Man has been looking for a way to make the right decisions long before recorded history. Long ago, astrology appeared; much later, science and economics emerged. The difficulty is making the right decision. Now we have AI. Businesses predominantly generate the drive for more AI, hoping to sell more and increase profit while reducing the number of employees to cut costs.
Not long ago, “artificial” had a negative connotation. “Intelligence” is something we are looking for everywhere, even in outer space. By the amount of money and effort we spend on finding intelligence, we clearly have not seen it yet. Putting blind faith and money in AI exposes our society to a scenario that raises serious questions.
Statistical tools and algorithms apply to large data sets, and we consider the result AI. Statistical theories help make sense of data, assisting AI in its logic and decision-making. In Thinking, Fast and Slow, Daniel Kahneman, a psychologist, received the Nobel Prize in Economics in 2002 for his research on human judgment and decision-making under uncertainty. He tells us how he slowly discovered that, even among scientists, our views of statistics tend to be biased. This is a polite way of saying that we continuously err in our understanding of statistics.

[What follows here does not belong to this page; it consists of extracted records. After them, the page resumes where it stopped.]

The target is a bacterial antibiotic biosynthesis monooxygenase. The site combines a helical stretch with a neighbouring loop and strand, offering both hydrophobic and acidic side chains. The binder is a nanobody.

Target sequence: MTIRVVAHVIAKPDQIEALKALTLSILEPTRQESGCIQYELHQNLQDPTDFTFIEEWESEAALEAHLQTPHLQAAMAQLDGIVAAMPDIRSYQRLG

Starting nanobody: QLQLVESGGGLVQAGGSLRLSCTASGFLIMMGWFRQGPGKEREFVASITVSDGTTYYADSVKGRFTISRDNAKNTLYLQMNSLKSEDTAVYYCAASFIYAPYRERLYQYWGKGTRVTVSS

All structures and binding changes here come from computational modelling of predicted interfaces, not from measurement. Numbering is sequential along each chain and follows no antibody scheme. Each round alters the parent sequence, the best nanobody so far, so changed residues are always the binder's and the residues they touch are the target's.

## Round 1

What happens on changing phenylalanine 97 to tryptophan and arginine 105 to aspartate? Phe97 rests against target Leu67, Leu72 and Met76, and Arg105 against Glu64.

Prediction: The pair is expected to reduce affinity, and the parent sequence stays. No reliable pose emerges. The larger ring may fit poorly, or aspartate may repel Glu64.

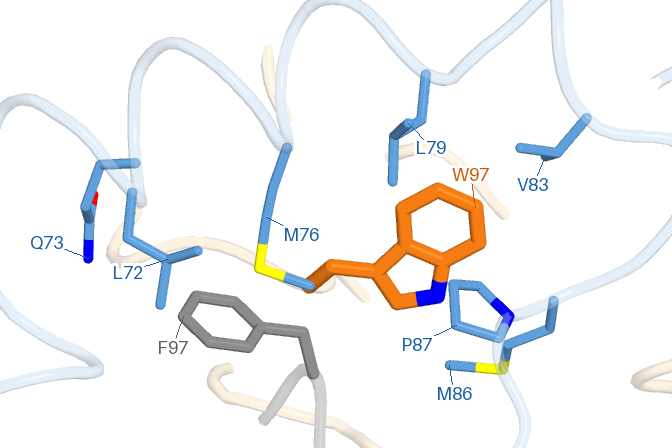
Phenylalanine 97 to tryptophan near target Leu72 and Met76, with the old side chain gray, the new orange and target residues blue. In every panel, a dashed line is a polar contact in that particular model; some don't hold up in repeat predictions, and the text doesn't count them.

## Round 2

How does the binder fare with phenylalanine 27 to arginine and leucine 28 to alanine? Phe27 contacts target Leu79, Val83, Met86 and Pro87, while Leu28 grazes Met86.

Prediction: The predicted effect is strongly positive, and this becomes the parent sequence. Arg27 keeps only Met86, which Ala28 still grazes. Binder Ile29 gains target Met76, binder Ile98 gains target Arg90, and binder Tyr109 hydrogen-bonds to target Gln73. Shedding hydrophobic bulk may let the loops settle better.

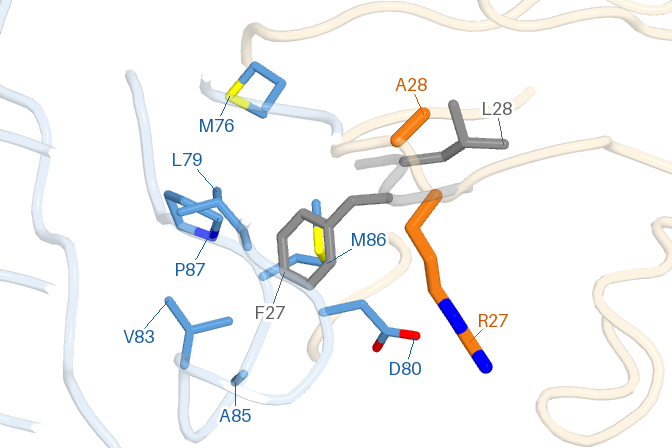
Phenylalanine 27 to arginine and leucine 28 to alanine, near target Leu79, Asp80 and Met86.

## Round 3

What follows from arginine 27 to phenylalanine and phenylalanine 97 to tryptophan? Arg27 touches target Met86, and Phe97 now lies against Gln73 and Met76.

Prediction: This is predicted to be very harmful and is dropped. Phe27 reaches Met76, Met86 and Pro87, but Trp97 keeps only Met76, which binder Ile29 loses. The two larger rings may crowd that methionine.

In the context of knowledge in the discussion, AI employs various methods to comprehend human language, enabling it to replicate human decision-making. Data is information transformed into a format that helps AI understand problems and learn solutions. Intelligence is the ability to analyze a collection of data and determine which pieces of information are significant or relevant. Wisdom is knowing and making the right choice, even in uncertain circumstances. No amount of data or number crunching can change that. Suppose the data points contain any information that needs to be more evident. In that case, we need to analyze the data further to find if this information contains any intelligence, which takes even more analysis. Intelligence is the link between information and decision-making. The result will only show if we display wisdom after making the decision.
There are solved problems or questions and unsolved problems. “This focus on established knowledge thus prevents us from developing a ‘common culture’ of critical thinking.” Peter Isackson: “Outside the box: Media Literacy, Critical Thinking and AI.” Can AI deliver anything sensible to unsolved problems? 
AI relies on a larger amount of data than what was ever available before. However, more data does not guarantee coming closer to a correct decision. Statistics and algorithms form the basis of AI data manipulation. Statistics refers to data collected from the past. It cannot say anything specific about the outcome of future processes. More data, more of the same, will not generate anything new.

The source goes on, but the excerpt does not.